Again, I find myself indebted to Lindsey and Luke for their kindness, energy, and thoughtfulness as we built these lessons. I know I can’t wait to use them in my classroom, and I’m already looking forward to more collaborative inference lessons to come (for means, chi-square, and maybe even regression!).
Here’s the first batch. Enjoy!
LESSON: German Tank Problem
Topic: Introducing Sampling Distributions
Answer Key: PDF
What we like about this lesson: it's not just using a mean to estimate a mean. Instead, students estimate a maximum with serial numbers. This gets them to thinking outside the box at a conceptual level.
As was beautifully noted by Josh Tabor in an earlier blog post, avoid getting lost in creating new statistics. In order to better hit the learning targets, move quickly into having students analyze bias and variability in the provided statistics.
Topic: Confidence Interval for One Proportion
Answer Key: PDF
What we like about this lesson: it demonstrates how to carefully consider evidence about a topic that is often discussed through incendiary and overly-simple claims in popular discourse.
Immigration data from the EU was used, since it’s more reliable than US immigration data. The EU context may throw students off a bit, so it’s important to show how the debates around immigration in the EU mirror the debates in the US. It’s also important to have students think carefully about the generalizability of their results.

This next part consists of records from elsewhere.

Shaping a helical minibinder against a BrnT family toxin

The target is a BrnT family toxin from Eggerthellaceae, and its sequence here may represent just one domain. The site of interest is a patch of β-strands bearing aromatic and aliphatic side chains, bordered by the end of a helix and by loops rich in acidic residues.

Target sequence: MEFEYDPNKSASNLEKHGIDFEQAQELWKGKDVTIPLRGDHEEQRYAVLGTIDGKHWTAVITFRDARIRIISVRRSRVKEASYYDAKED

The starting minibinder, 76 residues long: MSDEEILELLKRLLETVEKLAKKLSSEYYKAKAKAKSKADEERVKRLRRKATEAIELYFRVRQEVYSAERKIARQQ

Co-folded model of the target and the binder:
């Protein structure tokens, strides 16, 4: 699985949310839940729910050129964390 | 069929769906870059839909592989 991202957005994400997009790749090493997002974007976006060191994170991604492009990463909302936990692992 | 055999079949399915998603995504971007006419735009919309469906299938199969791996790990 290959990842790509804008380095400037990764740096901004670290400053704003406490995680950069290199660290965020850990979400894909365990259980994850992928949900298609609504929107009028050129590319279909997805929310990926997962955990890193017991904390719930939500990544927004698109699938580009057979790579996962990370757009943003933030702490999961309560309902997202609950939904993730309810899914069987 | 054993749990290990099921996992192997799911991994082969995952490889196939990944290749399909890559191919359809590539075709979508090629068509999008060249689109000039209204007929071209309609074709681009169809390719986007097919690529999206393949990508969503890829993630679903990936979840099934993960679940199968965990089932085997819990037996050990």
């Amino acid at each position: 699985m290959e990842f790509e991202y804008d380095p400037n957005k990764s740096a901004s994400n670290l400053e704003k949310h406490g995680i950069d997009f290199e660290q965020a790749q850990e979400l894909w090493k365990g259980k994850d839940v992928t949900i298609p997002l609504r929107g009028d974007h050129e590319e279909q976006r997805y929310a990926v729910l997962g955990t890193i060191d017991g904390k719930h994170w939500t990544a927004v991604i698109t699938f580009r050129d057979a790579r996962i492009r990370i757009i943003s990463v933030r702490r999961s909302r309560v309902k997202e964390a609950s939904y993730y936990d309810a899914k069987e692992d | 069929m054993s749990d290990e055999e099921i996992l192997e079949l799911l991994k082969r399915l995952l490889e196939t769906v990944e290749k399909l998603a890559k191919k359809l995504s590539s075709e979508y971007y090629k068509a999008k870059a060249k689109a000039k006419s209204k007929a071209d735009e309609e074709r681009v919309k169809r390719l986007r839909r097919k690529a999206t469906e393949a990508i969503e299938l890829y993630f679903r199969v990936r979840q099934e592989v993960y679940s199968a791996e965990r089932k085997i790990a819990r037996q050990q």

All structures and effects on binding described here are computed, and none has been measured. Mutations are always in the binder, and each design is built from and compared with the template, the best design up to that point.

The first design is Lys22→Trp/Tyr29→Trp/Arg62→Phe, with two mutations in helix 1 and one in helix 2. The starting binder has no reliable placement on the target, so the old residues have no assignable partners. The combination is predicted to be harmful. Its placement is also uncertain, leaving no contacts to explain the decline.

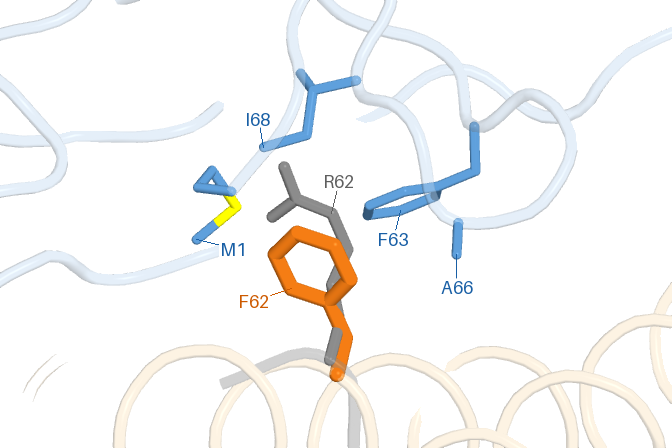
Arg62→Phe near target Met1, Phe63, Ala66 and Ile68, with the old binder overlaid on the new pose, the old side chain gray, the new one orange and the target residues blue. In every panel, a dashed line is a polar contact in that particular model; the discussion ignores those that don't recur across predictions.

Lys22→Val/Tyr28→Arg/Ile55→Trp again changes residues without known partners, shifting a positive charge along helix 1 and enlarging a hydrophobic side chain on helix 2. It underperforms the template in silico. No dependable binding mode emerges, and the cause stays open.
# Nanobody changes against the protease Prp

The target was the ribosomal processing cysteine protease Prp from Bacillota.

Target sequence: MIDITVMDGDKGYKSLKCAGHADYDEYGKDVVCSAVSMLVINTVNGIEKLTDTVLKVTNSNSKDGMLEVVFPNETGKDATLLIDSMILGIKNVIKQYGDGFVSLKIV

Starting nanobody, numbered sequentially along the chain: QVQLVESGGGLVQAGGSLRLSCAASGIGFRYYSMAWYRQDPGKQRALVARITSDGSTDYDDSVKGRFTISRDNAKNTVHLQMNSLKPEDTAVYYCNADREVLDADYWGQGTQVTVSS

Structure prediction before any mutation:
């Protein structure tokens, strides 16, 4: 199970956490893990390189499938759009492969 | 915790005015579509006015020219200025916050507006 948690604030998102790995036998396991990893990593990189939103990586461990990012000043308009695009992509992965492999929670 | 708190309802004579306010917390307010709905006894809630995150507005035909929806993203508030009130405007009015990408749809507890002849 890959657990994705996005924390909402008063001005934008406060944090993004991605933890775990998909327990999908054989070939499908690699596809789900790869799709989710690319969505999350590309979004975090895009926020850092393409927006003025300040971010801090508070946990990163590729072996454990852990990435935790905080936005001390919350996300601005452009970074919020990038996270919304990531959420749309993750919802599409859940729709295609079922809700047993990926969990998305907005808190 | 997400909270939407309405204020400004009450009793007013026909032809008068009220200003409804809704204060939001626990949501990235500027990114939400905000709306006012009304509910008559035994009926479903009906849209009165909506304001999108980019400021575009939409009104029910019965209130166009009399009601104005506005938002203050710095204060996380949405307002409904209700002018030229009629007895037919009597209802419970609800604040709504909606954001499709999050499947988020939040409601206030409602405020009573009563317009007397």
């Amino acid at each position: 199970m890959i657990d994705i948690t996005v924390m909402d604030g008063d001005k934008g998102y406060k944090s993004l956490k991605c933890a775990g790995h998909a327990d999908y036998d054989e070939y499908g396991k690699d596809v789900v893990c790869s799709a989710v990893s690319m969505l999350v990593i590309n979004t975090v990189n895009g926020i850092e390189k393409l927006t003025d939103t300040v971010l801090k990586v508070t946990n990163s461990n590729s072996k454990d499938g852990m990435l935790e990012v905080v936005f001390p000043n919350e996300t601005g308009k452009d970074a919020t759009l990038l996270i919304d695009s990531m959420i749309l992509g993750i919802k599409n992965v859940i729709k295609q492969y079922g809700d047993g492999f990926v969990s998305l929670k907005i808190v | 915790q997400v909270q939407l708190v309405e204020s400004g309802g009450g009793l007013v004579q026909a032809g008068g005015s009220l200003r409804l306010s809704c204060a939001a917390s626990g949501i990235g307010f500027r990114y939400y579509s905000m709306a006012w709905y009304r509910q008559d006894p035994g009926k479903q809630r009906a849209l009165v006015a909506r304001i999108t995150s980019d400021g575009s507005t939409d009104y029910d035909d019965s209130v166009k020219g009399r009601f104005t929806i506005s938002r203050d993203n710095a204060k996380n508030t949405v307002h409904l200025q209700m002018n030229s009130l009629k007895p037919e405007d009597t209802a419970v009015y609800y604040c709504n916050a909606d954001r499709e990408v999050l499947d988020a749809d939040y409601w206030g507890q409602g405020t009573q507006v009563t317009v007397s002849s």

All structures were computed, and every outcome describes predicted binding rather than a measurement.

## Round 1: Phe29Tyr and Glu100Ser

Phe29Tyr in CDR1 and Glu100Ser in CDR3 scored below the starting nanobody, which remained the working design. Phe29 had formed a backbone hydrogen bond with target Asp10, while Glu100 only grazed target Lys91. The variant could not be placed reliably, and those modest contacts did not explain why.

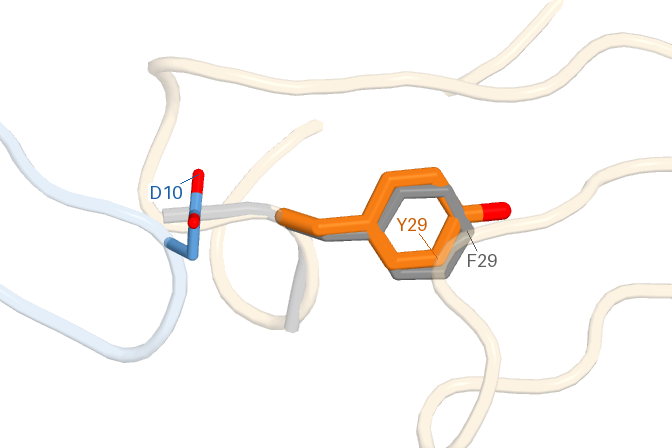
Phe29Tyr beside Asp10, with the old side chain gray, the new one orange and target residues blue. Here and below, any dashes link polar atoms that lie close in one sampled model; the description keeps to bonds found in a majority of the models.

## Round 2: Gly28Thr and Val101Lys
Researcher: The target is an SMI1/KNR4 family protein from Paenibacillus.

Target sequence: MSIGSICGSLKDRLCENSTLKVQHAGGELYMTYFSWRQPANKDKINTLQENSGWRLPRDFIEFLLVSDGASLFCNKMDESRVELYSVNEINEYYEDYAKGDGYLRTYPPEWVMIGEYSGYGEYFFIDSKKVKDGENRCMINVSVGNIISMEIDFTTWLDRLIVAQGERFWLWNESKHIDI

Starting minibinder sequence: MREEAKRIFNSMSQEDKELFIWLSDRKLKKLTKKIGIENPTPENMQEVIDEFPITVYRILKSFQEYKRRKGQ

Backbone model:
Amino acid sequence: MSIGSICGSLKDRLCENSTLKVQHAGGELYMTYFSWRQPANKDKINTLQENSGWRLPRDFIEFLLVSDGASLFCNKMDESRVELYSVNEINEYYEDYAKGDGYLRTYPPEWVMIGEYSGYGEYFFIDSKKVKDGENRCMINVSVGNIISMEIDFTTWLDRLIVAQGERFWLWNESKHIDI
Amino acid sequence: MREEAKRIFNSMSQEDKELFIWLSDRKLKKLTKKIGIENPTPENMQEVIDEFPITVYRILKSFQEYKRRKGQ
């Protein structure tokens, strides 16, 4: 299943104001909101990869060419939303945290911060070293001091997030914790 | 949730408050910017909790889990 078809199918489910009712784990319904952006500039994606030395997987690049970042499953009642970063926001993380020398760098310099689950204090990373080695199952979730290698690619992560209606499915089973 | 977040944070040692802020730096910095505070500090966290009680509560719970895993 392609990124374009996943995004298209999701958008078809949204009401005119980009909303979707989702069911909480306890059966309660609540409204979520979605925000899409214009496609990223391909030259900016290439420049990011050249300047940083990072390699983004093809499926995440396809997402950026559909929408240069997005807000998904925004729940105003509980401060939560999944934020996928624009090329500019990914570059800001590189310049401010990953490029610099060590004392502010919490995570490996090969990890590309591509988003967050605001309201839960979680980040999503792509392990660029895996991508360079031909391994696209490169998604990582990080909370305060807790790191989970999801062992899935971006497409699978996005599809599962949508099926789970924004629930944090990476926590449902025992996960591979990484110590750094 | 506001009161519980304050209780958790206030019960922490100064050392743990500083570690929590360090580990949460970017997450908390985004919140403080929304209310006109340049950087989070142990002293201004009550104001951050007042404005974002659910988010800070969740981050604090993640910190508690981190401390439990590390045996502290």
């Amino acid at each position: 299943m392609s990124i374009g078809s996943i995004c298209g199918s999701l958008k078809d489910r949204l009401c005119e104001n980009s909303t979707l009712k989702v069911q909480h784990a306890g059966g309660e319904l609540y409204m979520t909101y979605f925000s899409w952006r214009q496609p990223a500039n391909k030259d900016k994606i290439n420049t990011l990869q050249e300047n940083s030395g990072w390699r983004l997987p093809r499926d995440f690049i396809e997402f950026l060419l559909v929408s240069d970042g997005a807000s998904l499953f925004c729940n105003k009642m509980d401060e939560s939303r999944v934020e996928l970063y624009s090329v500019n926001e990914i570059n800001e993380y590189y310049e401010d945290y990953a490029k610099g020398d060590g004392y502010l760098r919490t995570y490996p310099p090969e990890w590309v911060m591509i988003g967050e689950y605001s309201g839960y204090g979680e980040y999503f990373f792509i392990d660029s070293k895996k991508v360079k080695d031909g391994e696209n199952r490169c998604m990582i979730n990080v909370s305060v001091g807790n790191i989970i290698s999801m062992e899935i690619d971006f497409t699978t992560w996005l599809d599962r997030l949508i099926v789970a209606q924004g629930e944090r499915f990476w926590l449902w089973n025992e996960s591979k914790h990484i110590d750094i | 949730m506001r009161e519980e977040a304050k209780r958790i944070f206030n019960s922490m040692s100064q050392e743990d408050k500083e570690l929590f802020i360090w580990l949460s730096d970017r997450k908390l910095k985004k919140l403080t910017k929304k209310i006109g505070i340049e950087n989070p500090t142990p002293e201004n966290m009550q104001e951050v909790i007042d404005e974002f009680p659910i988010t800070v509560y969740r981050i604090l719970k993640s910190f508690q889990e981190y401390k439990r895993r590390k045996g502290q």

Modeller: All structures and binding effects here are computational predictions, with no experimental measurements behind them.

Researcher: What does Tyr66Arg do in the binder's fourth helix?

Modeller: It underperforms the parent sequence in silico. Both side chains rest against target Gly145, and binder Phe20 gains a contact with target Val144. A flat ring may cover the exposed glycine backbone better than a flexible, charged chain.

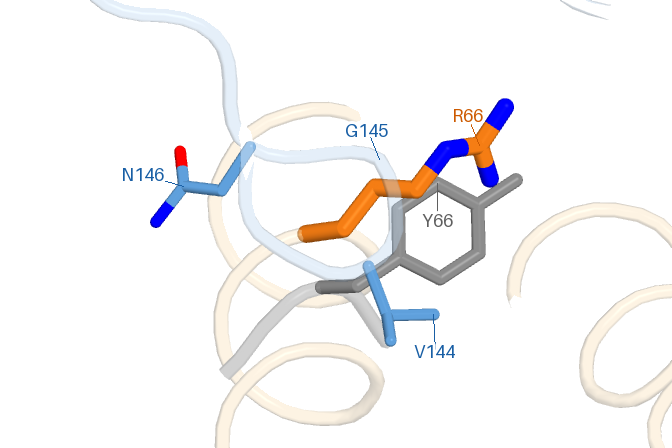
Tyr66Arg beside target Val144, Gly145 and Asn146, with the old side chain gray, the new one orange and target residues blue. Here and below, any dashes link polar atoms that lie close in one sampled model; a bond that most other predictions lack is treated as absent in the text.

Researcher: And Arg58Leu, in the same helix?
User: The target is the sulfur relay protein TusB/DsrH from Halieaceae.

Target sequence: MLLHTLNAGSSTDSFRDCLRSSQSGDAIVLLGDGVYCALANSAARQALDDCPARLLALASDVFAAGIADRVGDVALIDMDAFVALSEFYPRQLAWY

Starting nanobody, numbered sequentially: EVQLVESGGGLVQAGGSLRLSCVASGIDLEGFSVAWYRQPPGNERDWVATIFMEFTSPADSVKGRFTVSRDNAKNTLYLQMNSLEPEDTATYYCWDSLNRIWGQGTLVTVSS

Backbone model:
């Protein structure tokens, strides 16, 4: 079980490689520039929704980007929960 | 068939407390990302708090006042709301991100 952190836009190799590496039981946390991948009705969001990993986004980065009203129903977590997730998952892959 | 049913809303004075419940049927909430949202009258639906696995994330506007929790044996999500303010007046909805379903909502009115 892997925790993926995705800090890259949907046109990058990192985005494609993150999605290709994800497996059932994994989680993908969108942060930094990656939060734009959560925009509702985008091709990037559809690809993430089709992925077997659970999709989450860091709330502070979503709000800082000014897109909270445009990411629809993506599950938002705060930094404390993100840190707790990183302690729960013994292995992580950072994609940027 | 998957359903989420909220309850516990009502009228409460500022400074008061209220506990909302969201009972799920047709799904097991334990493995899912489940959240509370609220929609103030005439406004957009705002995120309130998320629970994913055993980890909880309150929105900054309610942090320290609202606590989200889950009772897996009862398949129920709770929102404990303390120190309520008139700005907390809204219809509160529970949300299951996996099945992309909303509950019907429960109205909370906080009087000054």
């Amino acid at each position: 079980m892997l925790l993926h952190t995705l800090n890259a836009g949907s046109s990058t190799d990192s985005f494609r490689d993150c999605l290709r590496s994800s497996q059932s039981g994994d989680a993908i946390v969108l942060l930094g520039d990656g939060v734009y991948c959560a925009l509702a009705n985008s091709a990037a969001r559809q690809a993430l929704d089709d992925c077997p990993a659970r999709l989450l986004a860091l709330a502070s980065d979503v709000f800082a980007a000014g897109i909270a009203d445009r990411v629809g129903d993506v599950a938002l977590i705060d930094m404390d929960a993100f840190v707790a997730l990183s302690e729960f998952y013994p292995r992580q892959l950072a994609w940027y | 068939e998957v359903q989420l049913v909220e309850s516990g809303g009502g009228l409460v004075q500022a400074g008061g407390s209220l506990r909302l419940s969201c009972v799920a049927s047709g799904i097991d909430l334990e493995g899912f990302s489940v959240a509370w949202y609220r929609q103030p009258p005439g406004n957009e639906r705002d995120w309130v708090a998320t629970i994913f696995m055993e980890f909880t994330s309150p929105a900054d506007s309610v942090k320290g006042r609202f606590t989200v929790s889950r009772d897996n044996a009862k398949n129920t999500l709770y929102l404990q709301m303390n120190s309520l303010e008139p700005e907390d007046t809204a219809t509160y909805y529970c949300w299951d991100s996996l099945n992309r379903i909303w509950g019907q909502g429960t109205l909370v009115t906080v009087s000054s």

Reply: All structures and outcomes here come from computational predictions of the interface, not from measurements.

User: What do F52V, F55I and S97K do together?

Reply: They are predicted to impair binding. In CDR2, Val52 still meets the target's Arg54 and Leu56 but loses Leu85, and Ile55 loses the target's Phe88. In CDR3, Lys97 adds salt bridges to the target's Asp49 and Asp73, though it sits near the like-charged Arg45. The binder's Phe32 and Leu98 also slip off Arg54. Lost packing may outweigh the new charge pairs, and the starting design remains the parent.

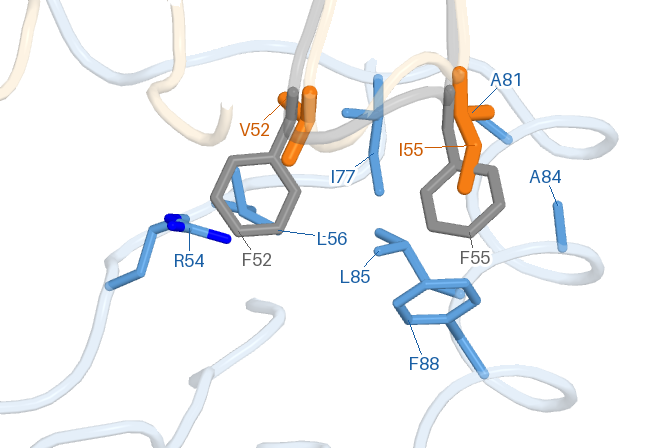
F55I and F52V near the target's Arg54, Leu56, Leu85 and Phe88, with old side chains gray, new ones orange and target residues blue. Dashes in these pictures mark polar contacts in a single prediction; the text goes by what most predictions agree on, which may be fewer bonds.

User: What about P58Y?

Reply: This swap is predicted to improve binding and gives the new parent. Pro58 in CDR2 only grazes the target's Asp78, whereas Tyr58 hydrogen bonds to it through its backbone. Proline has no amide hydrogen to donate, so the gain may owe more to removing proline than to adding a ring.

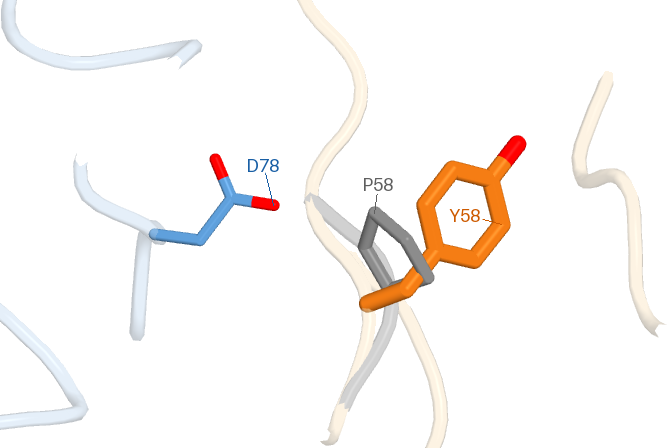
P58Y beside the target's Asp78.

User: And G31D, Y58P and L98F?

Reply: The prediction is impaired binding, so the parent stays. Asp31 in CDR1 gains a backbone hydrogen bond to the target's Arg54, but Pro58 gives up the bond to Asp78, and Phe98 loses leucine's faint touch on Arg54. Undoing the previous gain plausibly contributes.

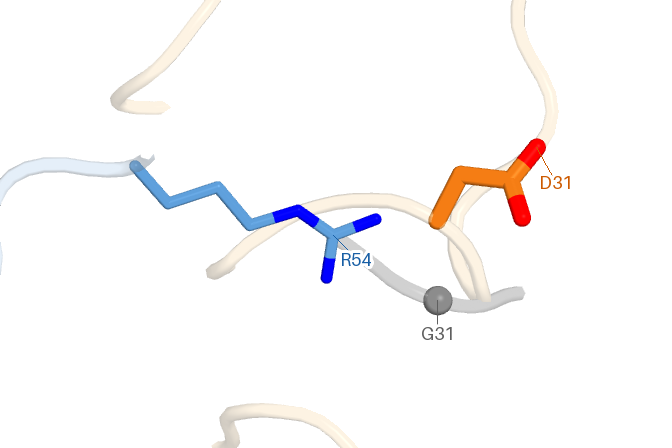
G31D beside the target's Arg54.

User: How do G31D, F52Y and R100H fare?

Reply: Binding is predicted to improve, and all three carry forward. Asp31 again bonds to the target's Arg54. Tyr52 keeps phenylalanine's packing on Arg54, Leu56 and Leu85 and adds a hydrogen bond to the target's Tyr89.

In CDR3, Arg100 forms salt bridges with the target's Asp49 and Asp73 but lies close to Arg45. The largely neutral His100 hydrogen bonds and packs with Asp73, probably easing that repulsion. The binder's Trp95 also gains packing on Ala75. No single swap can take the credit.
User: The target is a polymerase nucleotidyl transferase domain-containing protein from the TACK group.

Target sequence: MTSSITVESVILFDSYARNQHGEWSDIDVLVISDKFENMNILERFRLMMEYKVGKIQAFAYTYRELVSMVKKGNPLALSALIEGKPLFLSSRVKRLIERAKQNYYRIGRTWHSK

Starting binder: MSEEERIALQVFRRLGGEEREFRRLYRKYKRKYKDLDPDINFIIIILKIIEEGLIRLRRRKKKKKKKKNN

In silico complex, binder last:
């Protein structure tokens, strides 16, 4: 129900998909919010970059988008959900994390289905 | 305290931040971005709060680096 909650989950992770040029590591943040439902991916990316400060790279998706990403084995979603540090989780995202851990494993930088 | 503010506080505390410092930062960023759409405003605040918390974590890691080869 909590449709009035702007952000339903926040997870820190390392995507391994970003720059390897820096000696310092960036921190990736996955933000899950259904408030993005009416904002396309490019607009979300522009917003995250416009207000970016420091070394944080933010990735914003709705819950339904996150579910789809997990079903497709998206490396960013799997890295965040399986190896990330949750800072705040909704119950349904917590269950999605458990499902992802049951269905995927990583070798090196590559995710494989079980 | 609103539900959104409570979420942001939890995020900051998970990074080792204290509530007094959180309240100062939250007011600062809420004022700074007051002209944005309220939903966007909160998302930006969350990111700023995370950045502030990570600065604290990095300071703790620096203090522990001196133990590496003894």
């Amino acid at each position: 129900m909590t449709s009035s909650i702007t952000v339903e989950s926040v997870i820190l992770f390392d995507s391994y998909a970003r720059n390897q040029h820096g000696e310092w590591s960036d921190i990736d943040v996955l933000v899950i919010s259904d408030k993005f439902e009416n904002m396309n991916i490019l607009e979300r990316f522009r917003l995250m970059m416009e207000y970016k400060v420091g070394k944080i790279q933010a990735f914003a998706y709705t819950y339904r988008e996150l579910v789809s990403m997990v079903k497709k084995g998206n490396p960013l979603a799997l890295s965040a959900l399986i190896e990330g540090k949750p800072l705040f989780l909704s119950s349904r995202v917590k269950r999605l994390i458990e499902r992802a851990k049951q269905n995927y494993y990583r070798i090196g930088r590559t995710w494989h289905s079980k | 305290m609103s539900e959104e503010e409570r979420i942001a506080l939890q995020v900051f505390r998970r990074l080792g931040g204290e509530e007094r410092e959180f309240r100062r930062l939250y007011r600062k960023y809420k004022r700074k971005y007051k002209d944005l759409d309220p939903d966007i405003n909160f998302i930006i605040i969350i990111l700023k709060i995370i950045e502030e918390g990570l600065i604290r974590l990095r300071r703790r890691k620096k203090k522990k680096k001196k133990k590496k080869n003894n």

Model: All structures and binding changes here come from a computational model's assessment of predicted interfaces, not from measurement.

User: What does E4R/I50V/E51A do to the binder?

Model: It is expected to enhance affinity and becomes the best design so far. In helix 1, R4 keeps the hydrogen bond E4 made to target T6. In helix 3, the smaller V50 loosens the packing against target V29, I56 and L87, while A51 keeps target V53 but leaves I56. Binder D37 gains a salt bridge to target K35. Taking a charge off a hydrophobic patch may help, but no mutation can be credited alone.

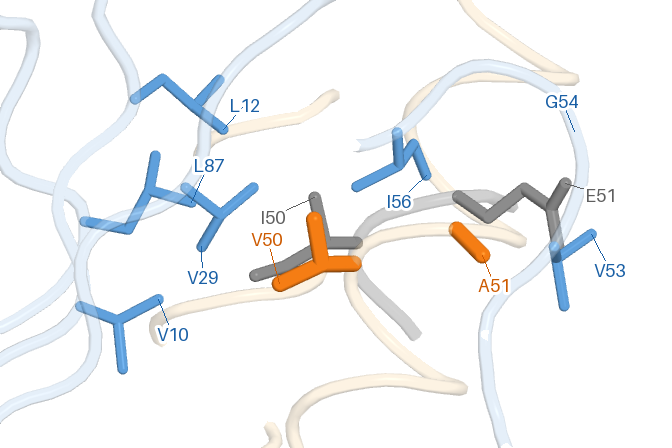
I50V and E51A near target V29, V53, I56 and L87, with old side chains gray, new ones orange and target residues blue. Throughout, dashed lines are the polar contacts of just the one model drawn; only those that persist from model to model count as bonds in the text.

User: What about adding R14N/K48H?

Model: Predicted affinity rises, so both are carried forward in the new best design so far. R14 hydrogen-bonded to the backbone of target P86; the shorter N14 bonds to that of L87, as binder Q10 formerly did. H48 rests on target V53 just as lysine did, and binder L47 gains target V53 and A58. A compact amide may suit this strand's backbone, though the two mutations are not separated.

Ensure that roughly 44% of the beads represent males, as this is the best estimate of the population proportion among immigrants to Madrid in the available data.
LESSON: Flint Water Crisis
Topic: Significance Test for One Proportion
Answer Key: PDF
Population Data: PDF
What we like about this lesson: it shows how citizen-driven-statistics can be used to effectively test claims made by public officials.
The EPA standard is a bit strange at first read (10% of homes having high-lead is “ok” according to the EPA?!). But it’s the real standard! And Flint clearly surpassed that threshold. So, try to avoid getting side-tracked into conversations about the standard itself. Such conversations won’t tend to hit lesson targets.
LESSON: Race-Resume Lesson
Topic: Significance Test for Two Proportions
Answer Key: PDF
Lakisha Resume: PDF
Emily Resume: PDF
What we like about this lesson: it demonstrates how causal inference about important issues is possible when experiments are well-designed.
Make sure to present the CVs to students under the framing of a real applicant to the math department of your school. Also, ensure assignment of CVs is random and that students evaluate the CVs independently. If doing this activity online, have students use a random number generator. Then, give them a link to the proper CV (as a PDF on Google Drive, for example) based on their random draw. Check out this example.
It probably won’t be possible to do this activity and the gender-CV activity in the same school year, since students will know what’s happening the second time. So, you’ll have to choose one!
It’s important to relate in-class results (whichever direction they end up) to results from the original study. Then, raise a discussion around generalizability: to which population are your class’s results generalizable? To which population are the original study’s results generalizable? How do both experiments influence your understanding of hiring discrimination?